Leave the pain behind you

Seriously, this is the PERFECT Fitspo for me today!  I set my alarm for 6 and snoozed until 715..FUCK.  Already pissed off bc (1) I am still bleeding from my crotch and (2) now I do not have enough time to lift AND run. FUCK.  I settle on knowing I will just be lifting and I guess I half assed allow it to be just that, as I look back on the day, I am lucky I had enough time to do that, I could have way over slept and missed work. ::GASP:: that woulda been horrific, not really.  

Today was arms, so bis and tris and one of the trainers comes over to me, he is a friend so if you read this, sorry but this is MY blog and I can say what I want bc I'm an adult.  He was asking me questions and critiquing me, questioning me on why I wasn't or am not doing heavier lifting, compound exercises, plyos, etc telling me that doing kickbacks (which I wasn't even doing) won't get me anywhere.  Personally, for someone who has had a lot of issues with body image, diet, etc.  I have come a long way so far in these past few months alone.  I may have had a few set backs with binging and not eating so well but I have picked myself back up and if I compare my facebook picture to one of me in Florida 2 months ago, I am definitely leaner.  I trust my trainer to lead me into the right direction, I feel confident and I do not want anyone to drag me down, I do a good job of that on my own. 

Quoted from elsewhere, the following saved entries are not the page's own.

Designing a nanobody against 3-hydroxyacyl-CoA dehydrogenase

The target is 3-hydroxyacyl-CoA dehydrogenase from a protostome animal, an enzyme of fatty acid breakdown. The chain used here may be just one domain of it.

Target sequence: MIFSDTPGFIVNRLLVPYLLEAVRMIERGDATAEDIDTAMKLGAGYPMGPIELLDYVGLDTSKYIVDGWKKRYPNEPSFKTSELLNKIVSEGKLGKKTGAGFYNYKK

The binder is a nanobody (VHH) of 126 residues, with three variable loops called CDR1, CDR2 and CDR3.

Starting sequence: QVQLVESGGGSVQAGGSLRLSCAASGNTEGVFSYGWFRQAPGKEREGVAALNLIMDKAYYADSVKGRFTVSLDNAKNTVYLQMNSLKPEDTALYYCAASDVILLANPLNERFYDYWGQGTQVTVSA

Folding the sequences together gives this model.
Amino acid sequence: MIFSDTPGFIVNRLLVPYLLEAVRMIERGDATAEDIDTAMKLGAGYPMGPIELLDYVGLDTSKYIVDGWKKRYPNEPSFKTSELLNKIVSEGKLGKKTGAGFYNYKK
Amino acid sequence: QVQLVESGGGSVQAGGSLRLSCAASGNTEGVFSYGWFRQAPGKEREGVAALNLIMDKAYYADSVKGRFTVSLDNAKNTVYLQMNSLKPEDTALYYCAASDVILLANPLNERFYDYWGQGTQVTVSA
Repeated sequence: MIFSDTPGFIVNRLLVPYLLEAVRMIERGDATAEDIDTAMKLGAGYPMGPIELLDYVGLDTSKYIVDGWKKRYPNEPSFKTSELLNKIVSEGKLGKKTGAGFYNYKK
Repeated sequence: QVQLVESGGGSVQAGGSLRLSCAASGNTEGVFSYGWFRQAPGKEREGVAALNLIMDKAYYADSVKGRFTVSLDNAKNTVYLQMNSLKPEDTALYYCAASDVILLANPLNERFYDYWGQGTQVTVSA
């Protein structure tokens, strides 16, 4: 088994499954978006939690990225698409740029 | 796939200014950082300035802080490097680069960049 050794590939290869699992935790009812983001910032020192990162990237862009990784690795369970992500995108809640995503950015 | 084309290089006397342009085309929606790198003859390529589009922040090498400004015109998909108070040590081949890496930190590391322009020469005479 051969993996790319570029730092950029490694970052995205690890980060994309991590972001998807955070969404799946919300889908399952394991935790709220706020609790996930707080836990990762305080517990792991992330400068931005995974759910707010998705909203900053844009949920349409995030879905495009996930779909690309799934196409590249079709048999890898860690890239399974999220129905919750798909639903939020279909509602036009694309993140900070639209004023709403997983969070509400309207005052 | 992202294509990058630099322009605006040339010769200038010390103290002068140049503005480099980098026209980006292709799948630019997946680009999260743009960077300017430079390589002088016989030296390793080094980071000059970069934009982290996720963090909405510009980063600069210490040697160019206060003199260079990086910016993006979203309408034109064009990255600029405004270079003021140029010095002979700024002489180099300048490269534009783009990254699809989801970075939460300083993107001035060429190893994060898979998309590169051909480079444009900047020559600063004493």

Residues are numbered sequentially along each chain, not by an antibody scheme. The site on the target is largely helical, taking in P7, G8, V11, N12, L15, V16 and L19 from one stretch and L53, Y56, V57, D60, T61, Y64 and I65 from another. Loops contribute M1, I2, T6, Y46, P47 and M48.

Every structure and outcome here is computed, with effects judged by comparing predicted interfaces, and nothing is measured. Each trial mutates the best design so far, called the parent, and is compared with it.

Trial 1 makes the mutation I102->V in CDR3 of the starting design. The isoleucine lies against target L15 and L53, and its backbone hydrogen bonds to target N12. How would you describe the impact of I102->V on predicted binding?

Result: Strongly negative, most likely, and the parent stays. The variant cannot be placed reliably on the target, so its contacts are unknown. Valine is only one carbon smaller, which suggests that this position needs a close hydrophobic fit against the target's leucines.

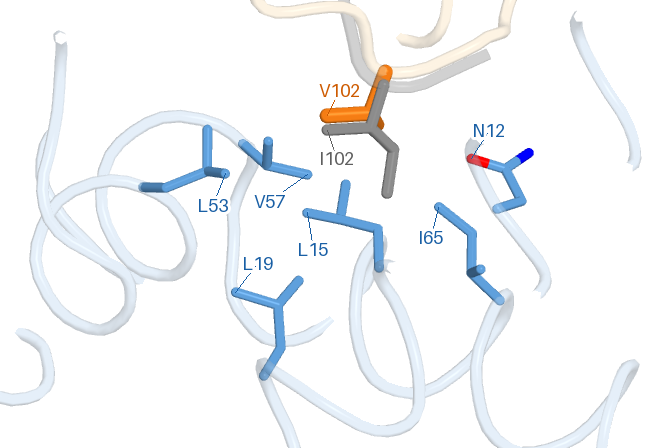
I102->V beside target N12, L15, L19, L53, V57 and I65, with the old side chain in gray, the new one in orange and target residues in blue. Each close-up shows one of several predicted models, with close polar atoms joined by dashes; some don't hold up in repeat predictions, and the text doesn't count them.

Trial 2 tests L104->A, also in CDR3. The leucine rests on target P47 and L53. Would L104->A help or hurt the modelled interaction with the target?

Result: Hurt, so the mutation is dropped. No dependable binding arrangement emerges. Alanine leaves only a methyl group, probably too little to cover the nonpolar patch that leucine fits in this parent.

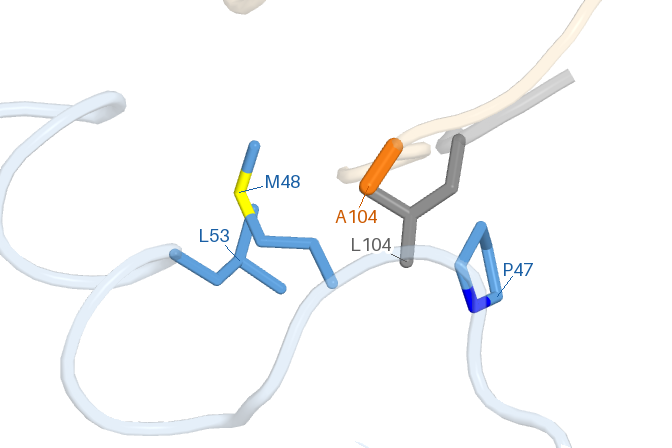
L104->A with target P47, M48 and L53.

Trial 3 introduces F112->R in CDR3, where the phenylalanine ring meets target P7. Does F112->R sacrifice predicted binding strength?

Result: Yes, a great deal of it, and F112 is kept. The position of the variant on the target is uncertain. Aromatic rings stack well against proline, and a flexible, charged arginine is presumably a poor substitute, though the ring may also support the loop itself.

I worked at the Bee's for my first shift then at my family place for my second shift and I couldn't help but be extremely irritated all day long.  Definitely started with waking up late, add in some twisting of the thoughts due to the period and you have one annoyed little italian chic.  Not a good combo.  So I texted my buddy Chelsea and she made me realize that although I was annoyed, it was early, that I will shake it and basically not to waste the whole day.  I tried as hard as I could and I did accomplish it.  On the way to the gym, I cried.  Yup, I just put on some sad music and cried.  What? that's not weird, right? Whatever, I needed to cry so I did and so I was totally thankful for the 30 minute drive this morning listening to Donna the Buffalo :)  

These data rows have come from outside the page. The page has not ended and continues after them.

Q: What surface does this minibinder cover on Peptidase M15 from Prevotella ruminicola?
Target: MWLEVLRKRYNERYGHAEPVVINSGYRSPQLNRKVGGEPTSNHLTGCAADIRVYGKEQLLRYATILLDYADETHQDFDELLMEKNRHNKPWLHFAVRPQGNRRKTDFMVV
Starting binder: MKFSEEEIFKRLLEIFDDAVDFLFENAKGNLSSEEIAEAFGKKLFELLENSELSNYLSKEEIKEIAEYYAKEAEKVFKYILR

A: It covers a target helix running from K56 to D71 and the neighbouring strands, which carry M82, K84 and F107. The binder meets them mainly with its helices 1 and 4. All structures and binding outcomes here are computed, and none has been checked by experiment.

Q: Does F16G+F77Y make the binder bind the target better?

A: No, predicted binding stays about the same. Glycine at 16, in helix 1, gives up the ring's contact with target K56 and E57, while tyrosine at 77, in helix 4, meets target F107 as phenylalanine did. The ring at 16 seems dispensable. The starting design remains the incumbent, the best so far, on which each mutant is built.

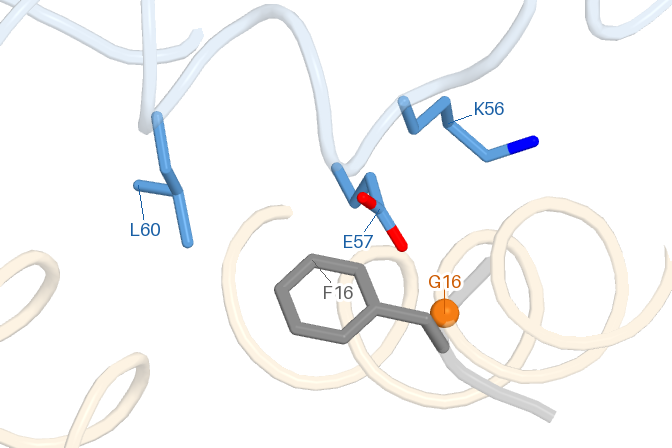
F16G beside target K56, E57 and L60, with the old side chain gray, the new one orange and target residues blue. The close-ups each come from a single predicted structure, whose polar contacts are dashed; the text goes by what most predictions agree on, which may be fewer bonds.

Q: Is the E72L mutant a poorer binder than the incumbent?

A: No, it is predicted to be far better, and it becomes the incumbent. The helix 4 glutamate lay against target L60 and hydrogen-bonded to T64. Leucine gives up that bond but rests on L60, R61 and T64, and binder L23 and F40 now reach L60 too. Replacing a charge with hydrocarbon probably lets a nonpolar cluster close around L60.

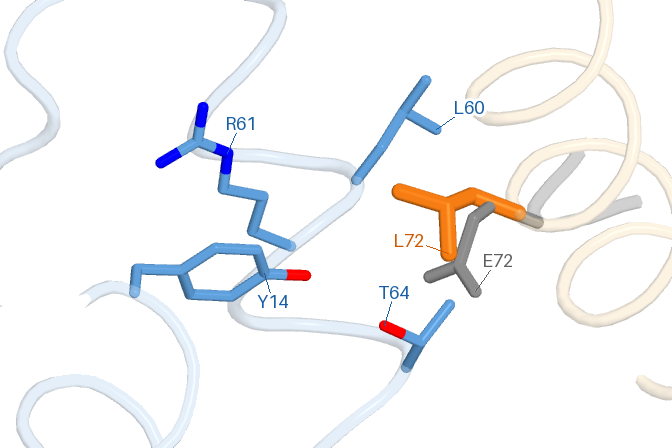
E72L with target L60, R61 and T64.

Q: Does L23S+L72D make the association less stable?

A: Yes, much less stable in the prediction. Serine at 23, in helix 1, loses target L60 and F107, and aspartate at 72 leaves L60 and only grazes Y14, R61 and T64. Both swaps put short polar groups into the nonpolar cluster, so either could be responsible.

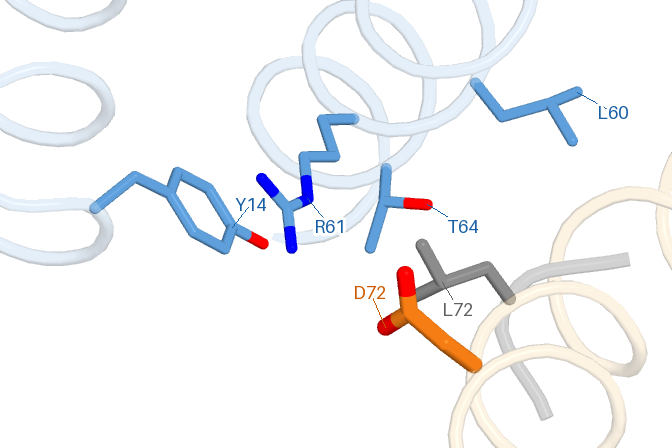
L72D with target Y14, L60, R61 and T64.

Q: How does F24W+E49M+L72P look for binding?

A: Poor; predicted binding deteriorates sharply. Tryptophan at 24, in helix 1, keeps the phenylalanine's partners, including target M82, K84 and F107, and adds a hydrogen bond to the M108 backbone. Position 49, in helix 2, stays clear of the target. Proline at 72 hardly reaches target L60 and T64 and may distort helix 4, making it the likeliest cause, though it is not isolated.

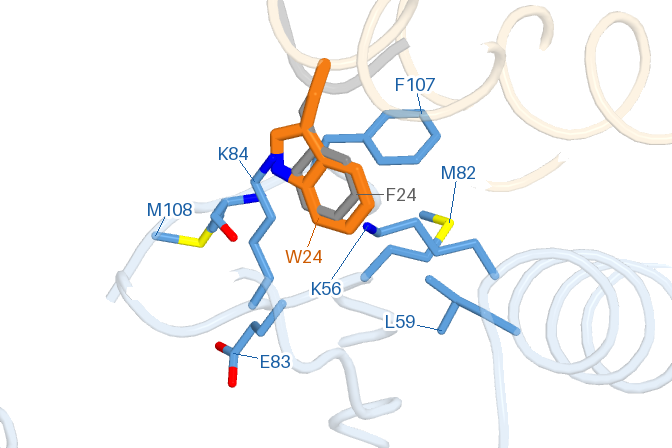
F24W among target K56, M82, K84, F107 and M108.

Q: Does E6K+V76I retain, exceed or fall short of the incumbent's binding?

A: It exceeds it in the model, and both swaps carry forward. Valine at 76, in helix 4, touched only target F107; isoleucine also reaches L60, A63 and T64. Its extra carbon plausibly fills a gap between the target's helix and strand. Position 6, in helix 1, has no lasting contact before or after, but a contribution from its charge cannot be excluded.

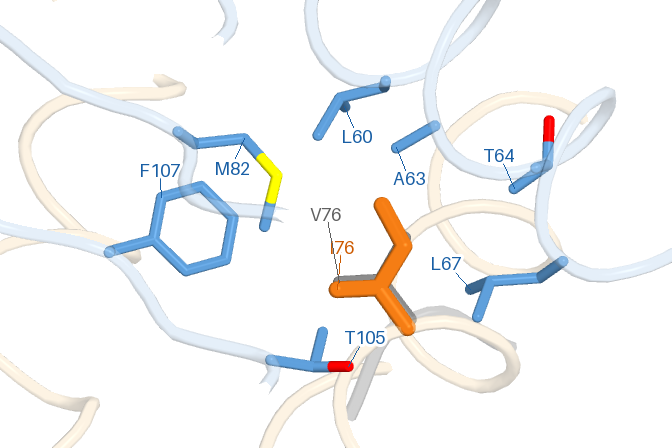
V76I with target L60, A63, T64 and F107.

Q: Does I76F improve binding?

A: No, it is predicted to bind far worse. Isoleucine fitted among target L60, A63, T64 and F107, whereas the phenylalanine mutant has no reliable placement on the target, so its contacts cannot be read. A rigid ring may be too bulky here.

Fast forward to my interval sprints at the track..my mom went with me and she walked while I did this.  20 minutes, 15 seconds as hard as I could go without tripping over myself and 45 seconds of walking. WAY different than the treadmill, for real I think all of the world knows this but I haven't been working out outside all that much.  Reason being?  I spend my workouts in the gym, I don't split them.  Tonight though it was the best workout EVER and was EXACTLY what I needed to get out that pent up frustration and annoyance from the day.  I hit it as hard as I could, I pushed myself and even right before the last interval sprint I scrolled through my head all of the people that would be cheering me on..CHELSEA ESPECIALLY, and I pushed through.  I was winded, I was aching, but I felt GREAT!  Got to talk to the new boy later on, made me happy, fixed some of my twisted thoughts, got some homework done and now I need to go to bed because I want to wash and vacuum out my car tomorrow~WHAT? yes, wash and vacuum my car.  I never ever do this because, well, it's a lease, Nissan owns it, will always own it and I just don't care as much about it as I did with my little red ZX2!!

Ended the day well with calories, as I was sitting here doing my school work I did get hungry but managed to suck it up and fend it off because I was already at my allotted.  1557/26/140/196.

Tomorrow is my weigh in..please please please be at least back to 131!!!